Online reviews come in many forms, shapes and sizes and at a time when more people are taking out personal loans, we wanted to take a closer look at the types of online personal loans that are available.
Types of Loans
The majority of personal loans are of the unsecured type, with fixed payment terms, like fast personal loans provider in NZ. There are other types of loans out there though, as we will explore now – including unsecured personal loans.
Unsecured Personal Loans
Unsecured loans are not backed by any type of collateral – collateral can come in several forms, such as a car or home. Essentially, if you default on your loan then your car, for example, can be seized and sold at auction to pay off the loan.
With unsecured loans however there is no such protection for lenders, and what this means is that a lender will most likely charge a higher APR. The APR is the total amount you pay in fees (if there are any) and the interest rate – it does not include the borrowed amount.
Secured Personal Loans
As you might guess from the above section, this type of loan is backed by collateral and can be seized in the event you cannot repay the loan for whatever reason. Mortgages can be called secured loans (with the house as collateral) and car loans can be too.
There are some credit unions, banks and online lenders that can offer secured loans – these allow you to borrow against savings, your car, or other assets such as bikes or high-ticket items in your home (PCs, games consoles, TVs, etc.).
The rates are typically lower than unsecured loans because lenders don’t see them as being as risky.
The majority of personal loans come with fixed rates. What this means is that your rate, and monthly payment amounts, don’t change.
This type of loan might make sense to you if you need consistent payment amounts each month and if you don’t like the idea of potentially rising rates on longer-term loans. Having fixed rates also makes payments easier to budget for.
The interest rates on this type of loan are tied to benchmark rates that are set by banks. Depending on how this rate fluctuates, the rate of your loan, total interest rates and monthly payment amounts can fluctuate too – either up or down.
A benefit of variable-rate loans is that they often carry lower APRs than fixed-rate loans do.
Debt Consolidation Personal Loans
A debt consolidation loan combines several debts into one new, single loan. A lender should be sure that this type of loan carries a lower APR than the rates already being paid on the other debts – this ensures that you pay less interest on the new debt than the existing ones.

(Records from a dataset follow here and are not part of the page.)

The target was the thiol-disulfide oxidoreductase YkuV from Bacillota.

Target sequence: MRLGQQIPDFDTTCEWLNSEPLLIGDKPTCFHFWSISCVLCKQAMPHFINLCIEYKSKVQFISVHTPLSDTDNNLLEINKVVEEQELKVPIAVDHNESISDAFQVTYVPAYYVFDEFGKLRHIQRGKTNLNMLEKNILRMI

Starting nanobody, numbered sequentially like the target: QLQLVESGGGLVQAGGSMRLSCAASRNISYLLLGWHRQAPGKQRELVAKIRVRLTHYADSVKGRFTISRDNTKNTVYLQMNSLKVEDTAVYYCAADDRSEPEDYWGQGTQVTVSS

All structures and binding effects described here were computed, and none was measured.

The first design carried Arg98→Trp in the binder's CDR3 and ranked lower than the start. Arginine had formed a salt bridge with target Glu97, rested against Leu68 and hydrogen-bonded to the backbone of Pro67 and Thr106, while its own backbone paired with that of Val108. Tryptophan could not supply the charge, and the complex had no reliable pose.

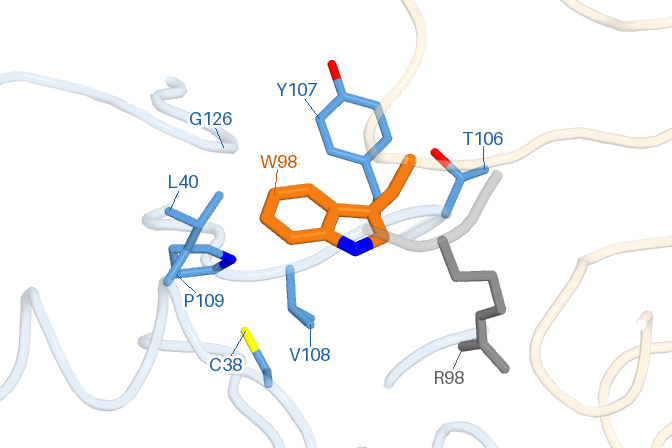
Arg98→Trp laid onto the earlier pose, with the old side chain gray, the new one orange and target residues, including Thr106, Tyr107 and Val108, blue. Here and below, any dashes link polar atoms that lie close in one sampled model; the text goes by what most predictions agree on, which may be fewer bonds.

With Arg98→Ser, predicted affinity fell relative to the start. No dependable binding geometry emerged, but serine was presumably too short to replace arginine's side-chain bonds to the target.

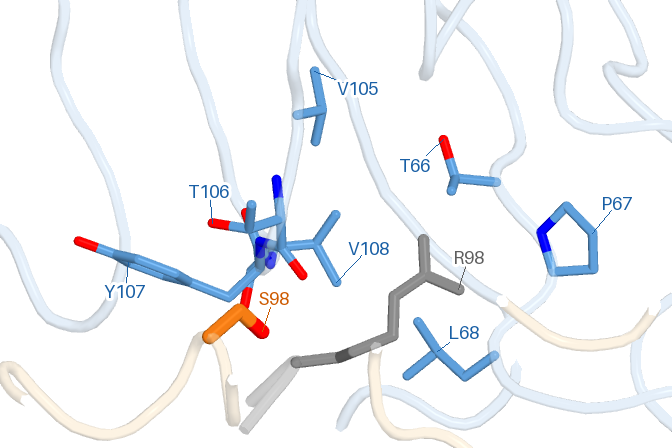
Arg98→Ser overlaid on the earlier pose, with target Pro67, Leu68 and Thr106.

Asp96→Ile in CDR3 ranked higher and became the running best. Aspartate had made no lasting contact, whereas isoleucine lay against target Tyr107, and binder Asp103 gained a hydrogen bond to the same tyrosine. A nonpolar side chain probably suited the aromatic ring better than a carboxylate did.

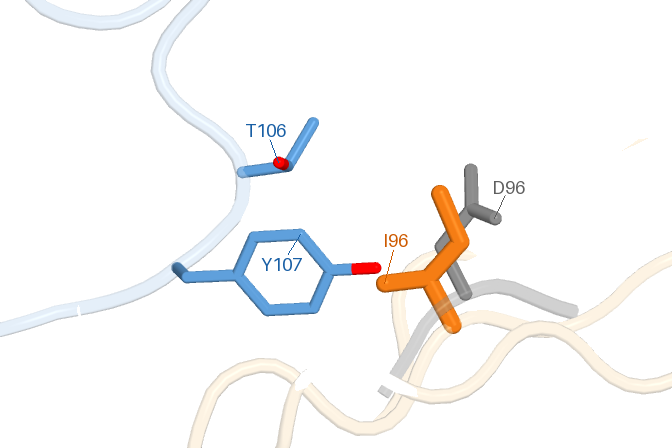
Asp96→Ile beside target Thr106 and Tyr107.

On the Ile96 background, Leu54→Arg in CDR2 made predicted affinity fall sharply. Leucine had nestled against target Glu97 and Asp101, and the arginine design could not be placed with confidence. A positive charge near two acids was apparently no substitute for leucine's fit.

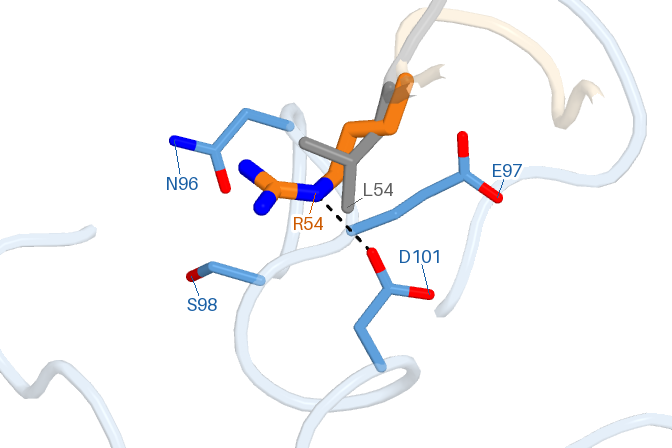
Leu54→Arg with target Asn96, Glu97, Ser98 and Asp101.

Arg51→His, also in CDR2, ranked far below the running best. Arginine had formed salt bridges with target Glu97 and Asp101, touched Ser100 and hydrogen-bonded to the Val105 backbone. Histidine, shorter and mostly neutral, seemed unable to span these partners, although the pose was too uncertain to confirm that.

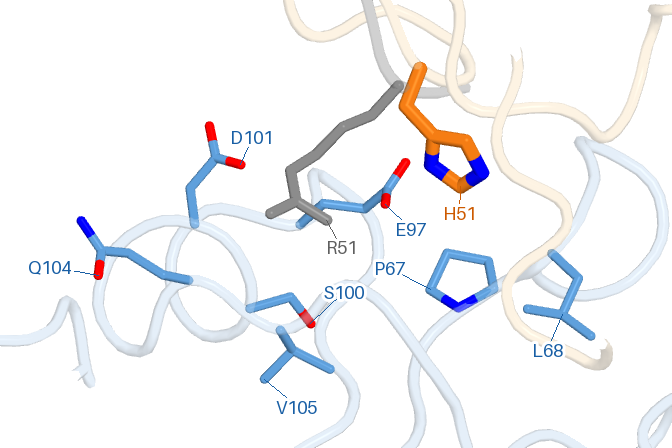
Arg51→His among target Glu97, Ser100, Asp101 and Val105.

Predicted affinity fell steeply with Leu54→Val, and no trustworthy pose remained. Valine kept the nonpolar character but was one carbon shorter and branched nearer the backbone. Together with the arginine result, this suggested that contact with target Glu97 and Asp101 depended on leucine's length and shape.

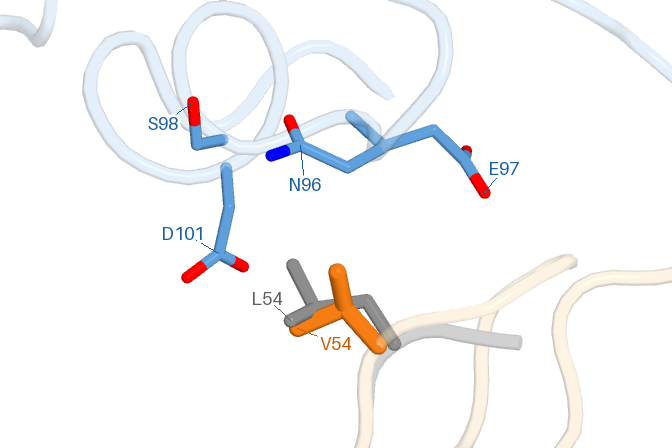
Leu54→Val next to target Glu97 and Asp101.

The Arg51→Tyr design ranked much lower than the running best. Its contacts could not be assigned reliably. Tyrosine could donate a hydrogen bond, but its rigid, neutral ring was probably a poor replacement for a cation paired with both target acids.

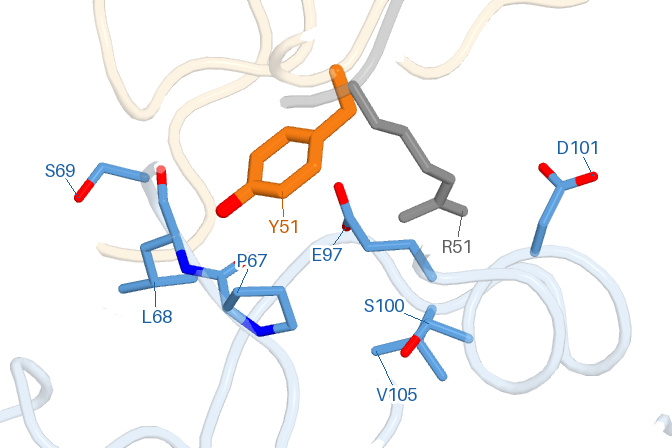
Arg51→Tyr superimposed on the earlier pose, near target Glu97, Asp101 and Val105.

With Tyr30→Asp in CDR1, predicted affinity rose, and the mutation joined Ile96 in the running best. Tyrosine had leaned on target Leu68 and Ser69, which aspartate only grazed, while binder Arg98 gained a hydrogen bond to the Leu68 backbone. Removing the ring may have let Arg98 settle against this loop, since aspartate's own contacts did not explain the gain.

This type of debt also makes life a little easier because just one payment per month is made, rather than several separate ones – also making it harder to forget a payment.
A co-signature loan is for those borrowers that have sparse or zero credit history who may not otherwise qualify for a loan by themselves. A co-signer, essentially, promises to pay off the loan if the borrower cannot – the co-signer is acting as a type of insurance for the loan provider.
When you add a co-signer, that has a strong history, you are greatly improving your chances of qualifying for the loan and you are more likely to gain favorable rate terms on that loan.